The recent growth in popularity of 'user generated content' and the almost universal provision of 'user tagging' of content - associating video or photo uploads, or bookmarked URLs, with informal keyword metadata (that is, tags) - has led to the widespread appearance on the web of weighted lists, more commonly referred to as tag clouds.
The size of each word in the tag cloud is proportional to the frequency of the word in some particular corpus. This might be the number of items in a collection that have been tagged in a particular way, or it might be the result of a word count or content analysis over full text documents.

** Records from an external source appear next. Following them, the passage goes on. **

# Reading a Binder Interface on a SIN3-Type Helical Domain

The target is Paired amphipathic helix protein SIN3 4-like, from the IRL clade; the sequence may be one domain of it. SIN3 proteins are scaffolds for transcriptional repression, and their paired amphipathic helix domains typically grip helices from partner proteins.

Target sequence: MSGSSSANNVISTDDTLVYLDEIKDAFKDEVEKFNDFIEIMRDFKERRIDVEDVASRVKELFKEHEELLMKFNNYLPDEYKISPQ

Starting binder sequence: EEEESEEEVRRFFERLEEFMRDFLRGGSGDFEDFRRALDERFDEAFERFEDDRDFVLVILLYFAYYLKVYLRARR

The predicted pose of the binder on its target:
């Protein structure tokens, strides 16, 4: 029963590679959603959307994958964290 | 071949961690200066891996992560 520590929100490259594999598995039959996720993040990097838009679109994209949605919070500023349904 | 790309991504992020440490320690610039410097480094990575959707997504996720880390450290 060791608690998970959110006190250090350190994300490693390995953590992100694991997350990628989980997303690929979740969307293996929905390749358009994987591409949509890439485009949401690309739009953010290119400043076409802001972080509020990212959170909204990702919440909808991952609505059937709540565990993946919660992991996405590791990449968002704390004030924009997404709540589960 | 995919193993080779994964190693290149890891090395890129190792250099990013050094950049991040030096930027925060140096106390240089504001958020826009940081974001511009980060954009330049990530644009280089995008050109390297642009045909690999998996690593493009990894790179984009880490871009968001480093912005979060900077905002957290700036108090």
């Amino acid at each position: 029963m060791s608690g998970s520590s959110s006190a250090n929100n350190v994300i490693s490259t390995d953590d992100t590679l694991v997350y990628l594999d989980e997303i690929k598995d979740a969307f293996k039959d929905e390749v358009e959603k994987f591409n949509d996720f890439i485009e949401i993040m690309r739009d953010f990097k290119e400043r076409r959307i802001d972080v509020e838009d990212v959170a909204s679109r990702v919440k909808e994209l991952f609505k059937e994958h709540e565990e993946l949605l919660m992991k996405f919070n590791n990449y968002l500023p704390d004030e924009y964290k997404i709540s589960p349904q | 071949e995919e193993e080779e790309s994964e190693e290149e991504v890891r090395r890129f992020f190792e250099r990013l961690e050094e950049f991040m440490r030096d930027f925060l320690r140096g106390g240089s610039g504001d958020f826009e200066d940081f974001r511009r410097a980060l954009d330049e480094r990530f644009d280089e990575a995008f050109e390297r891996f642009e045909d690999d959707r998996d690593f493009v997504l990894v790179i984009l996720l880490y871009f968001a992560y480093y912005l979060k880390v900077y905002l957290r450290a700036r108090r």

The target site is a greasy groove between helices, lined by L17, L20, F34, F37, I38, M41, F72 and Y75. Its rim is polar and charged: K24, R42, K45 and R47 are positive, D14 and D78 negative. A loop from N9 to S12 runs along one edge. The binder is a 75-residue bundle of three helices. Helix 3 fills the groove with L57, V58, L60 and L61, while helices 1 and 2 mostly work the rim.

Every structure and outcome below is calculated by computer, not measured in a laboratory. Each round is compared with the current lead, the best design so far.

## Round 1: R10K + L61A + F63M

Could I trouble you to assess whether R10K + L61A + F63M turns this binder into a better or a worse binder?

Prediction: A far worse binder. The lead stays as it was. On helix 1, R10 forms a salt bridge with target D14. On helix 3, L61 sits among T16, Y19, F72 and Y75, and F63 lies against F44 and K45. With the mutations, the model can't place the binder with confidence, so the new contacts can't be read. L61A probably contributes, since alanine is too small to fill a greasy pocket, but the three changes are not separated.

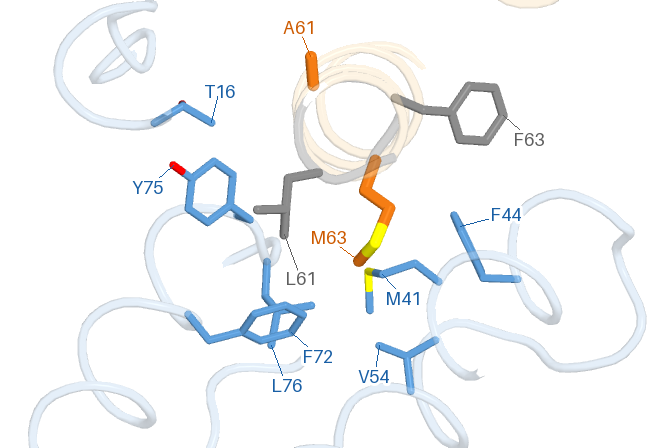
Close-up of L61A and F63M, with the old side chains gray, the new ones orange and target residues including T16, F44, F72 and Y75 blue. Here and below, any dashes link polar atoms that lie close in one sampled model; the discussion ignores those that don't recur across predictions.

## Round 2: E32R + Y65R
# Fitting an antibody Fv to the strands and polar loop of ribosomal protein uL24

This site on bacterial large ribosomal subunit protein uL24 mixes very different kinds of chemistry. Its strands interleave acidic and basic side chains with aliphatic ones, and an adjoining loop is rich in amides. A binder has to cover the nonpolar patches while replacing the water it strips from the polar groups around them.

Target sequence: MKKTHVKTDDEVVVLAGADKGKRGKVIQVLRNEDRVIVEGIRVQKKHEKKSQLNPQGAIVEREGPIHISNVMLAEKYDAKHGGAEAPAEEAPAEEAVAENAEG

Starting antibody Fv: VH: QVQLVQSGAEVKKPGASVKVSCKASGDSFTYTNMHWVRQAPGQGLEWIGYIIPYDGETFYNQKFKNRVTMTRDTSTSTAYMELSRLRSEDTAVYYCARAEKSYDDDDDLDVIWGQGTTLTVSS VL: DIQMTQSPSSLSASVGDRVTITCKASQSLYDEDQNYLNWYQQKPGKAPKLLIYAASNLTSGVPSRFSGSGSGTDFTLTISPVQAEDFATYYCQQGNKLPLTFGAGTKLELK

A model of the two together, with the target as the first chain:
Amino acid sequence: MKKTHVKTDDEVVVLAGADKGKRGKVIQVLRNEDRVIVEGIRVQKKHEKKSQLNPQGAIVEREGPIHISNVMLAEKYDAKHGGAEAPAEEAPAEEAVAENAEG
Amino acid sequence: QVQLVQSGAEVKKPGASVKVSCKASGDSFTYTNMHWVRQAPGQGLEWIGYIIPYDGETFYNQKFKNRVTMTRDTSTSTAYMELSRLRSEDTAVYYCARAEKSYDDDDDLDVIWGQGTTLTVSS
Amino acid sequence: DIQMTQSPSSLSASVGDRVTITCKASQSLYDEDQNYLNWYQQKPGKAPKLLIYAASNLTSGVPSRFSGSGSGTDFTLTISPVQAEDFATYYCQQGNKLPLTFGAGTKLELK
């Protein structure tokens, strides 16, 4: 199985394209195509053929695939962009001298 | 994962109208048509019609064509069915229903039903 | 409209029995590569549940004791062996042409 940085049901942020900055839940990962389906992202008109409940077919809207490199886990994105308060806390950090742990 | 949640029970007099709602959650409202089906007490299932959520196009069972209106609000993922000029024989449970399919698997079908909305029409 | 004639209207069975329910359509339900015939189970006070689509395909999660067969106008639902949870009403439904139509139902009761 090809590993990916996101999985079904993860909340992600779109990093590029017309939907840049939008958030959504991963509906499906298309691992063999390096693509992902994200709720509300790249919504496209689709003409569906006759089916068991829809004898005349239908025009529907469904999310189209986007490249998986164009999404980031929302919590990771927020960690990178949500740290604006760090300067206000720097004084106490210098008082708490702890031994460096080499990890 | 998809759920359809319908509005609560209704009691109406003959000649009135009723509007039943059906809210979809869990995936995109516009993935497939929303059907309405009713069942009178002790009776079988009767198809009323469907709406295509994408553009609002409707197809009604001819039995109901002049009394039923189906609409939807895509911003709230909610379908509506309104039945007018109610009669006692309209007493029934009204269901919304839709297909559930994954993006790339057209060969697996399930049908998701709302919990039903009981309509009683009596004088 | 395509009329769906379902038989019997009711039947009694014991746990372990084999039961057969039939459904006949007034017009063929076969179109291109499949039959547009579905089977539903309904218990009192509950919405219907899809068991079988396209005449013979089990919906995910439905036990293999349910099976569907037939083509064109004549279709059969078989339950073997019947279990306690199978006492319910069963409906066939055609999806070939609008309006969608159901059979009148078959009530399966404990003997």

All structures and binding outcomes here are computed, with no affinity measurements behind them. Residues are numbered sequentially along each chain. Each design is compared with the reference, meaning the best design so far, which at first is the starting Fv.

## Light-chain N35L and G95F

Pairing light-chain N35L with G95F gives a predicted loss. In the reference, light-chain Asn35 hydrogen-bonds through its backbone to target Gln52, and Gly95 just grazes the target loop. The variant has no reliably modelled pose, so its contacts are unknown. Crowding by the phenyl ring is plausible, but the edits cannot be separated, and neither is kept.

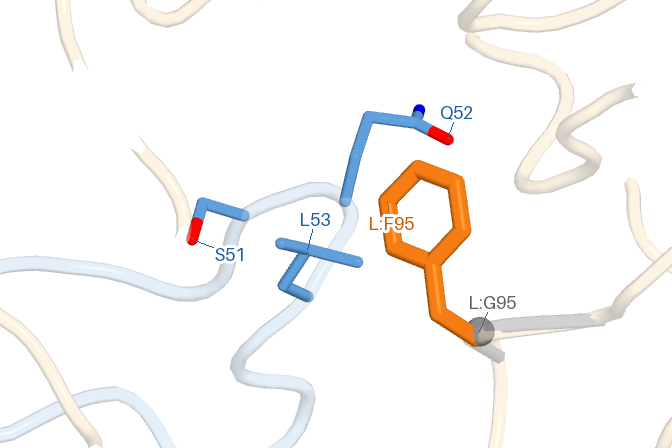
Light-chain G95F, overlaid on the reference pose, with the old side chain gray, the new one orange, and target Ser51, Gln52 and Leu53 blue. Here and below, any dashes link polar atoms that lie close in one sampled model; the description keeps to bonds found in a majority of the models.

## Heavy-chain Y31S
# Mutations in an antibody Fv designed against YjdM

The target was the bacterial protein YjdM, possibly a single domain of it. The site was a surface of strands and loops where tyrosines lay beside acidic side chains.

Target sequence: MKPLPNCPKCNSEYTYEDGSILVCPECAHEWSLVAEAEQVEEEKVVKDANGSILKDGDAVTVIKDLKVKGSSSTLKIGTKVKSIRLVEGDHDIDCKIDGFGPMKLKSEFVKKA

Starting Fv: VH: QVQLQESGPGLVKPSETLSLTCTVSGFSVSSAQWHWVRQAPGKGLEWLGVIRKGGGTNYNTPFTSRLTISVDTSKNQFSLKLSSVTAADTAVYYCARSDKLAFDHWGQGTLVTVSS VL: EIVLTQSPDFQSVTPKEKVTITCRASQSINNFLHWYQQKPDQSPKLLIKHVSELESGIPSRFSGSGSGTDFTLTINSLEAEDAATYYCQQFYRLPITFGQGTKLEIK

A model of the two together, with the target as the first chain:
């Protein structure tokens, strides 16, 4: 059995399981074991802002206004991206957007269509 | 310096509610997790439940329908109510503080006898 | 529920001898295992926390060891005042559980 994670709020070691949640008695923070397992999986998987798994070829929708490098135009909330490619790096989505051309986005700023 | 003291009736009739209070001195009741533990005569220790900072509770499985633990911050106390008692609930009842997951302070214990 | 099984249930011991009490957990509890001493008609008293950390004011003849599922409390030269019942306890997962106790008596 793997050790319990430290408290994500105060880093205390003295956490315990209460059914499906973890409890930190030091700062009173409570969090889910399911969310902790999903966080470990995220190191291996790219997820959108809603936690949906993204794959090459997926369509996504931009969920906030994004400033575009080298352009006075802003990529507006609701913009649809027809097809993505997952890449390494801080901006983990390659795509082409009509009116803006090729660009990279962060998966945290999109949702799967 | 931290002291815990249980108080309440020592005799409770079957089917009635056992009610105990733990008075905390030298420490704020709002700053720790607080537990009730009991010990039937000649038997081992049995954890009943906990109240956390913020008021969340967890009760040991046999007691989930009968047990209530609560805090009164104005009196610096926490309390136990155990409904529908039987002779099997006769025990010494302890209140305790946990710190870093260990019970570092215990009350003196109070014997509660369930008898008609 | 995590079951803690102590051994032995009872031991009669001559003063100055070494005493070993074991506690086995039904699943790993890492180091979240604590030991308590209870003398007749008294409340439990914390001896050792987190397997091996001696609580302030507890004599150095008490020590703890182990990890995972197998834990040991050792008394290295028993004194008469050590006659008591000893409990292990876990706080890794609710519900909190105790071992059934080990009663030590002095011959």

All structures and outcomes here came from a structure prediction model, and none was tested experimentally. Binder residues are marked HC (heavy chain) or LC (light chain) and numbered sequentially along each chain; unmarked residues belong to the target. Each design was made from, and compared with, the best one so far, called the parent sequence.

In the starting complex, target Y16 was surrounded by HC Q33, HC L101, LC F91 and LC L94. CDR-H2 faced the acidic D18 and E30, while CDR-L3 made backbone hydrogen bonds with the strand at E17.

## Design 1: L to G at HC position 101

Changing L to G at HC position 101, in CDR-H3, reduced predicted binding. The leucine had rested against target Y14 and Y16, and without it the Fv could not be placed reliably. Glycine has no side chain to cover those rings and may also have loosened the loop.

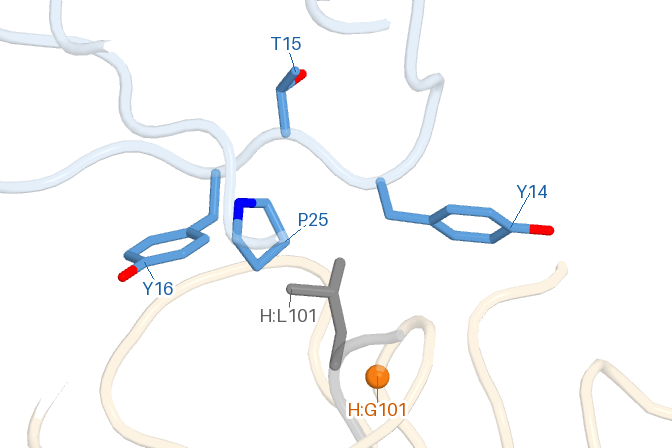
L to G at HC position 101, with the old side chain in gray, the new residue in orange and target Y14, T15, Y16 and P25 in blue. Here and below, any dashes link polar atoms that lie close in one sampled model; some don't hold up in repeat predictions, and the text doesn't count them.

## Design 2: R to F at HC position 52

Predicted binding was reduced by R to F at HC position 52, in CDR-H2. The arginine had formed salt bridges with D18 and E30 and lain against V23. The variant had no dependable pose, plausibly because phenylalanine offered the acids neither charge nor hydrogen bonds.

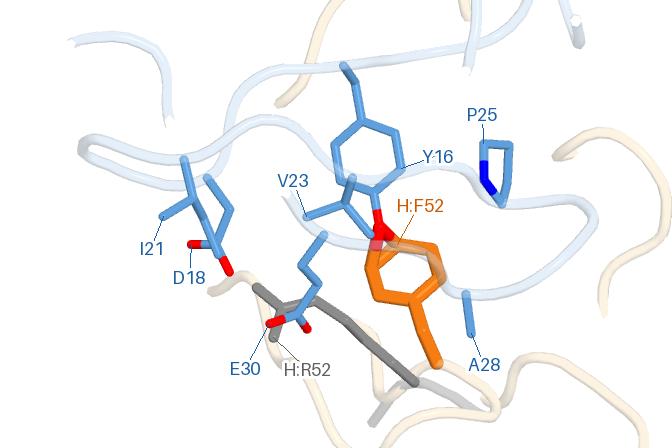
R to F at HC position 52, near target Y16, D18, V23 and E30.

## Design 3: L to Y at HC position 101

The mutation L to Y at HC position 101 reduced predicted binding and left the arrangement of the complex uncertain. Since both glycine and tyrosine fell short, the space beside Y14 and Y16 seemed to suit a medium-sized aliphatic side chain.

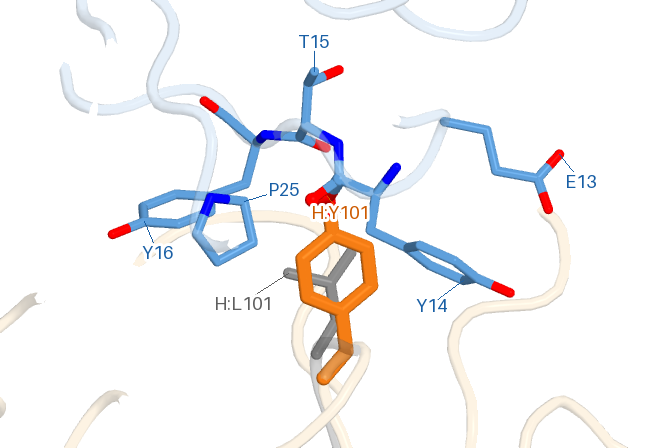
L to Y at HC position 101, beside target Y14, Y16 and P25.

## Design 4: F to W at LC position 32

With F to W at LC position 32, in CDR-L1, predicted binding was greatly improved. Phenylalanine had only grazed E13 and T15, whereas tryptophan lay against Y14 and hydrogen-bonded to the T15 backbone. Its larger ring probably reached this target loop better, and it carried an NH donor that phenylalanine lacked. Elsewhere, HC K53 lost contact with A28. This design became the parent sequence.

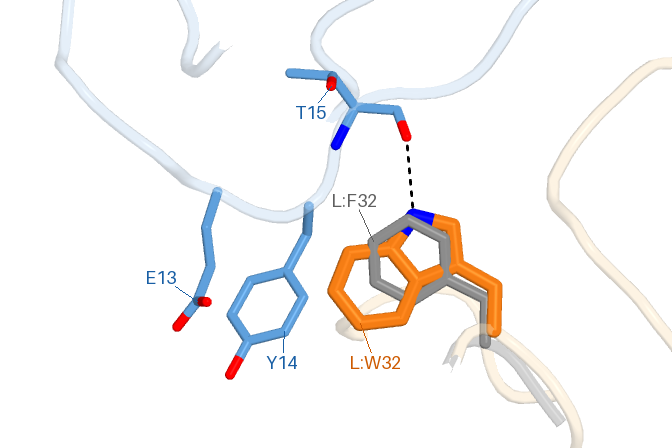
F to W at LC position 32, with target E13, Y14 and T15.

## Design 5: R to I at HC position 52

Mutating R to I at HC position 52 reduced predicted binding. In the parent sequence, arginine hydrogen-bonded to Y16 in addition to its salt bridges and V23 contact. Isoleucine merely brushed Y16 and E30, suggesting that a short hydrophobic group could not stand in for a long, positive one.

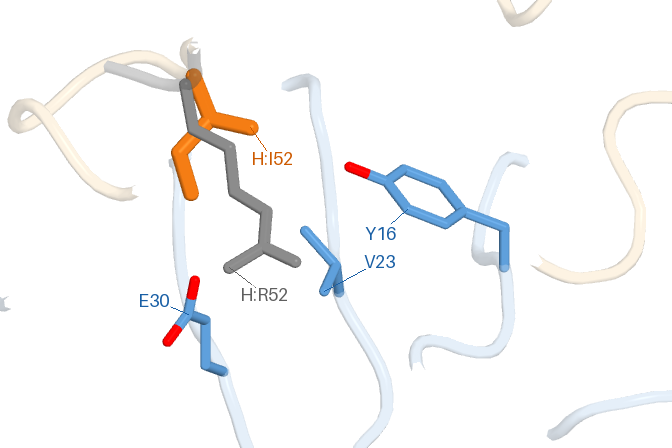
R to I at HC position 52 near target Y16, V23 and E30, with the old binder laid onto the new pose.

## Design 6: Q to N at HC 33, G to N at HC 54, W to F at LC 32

Where tag clouds are used to provide a navigational summary of user generated content, clicking on a tag in the cloud will typically lead to a 'tag results' page listing (like a search engine results page listing) with links to all the pages that use that tag. In the case of the tag cloud shown above, a screensahot of the tags page on the flickr photo sharing site, clicking on a tag will tag you to an 'image results' page showing thumbnails of the photographs tagged with that particular term.
The IBM Many Eyes visualisation application provides a suite of tools for analysing data sets and visualising in various ways. One of the tools is the Many Eyes tag cloud/text analyser, that will analyse textual data sets to produce a tag cloud visualisation.
For example, some time ago I uploaded a data set containing the titles, tags and descriptions of a set of OpenLearn open courseware units, and generated a tag cloud that allowed me to see a quick summary of the topics that were covered on OpenLearn at the time. You can see the tag cloud here: OpenLearn tag cloud (via Many Eyes).
As well as Many Eyes, there are many online tag cloud generators that can generate tag clouds from blocks of raw text, uploaded files, HTML pages (given their URL) or RSS feeds. TagCrowd is one such application, Zomclouds another. A web search search for something like tag cloud generator is likely to turn up many more.
Using one of the services referred to above, or one that you have found yourself, experiment with creating different tag clouds from different blocks of text. Does the visualisation provide a good 'summary' of the text? If you use delicious, flickr, or any other site that supports user tagging and tag clouds, look at your own tag cloud. Does it give a fair summary of the content you have tagged?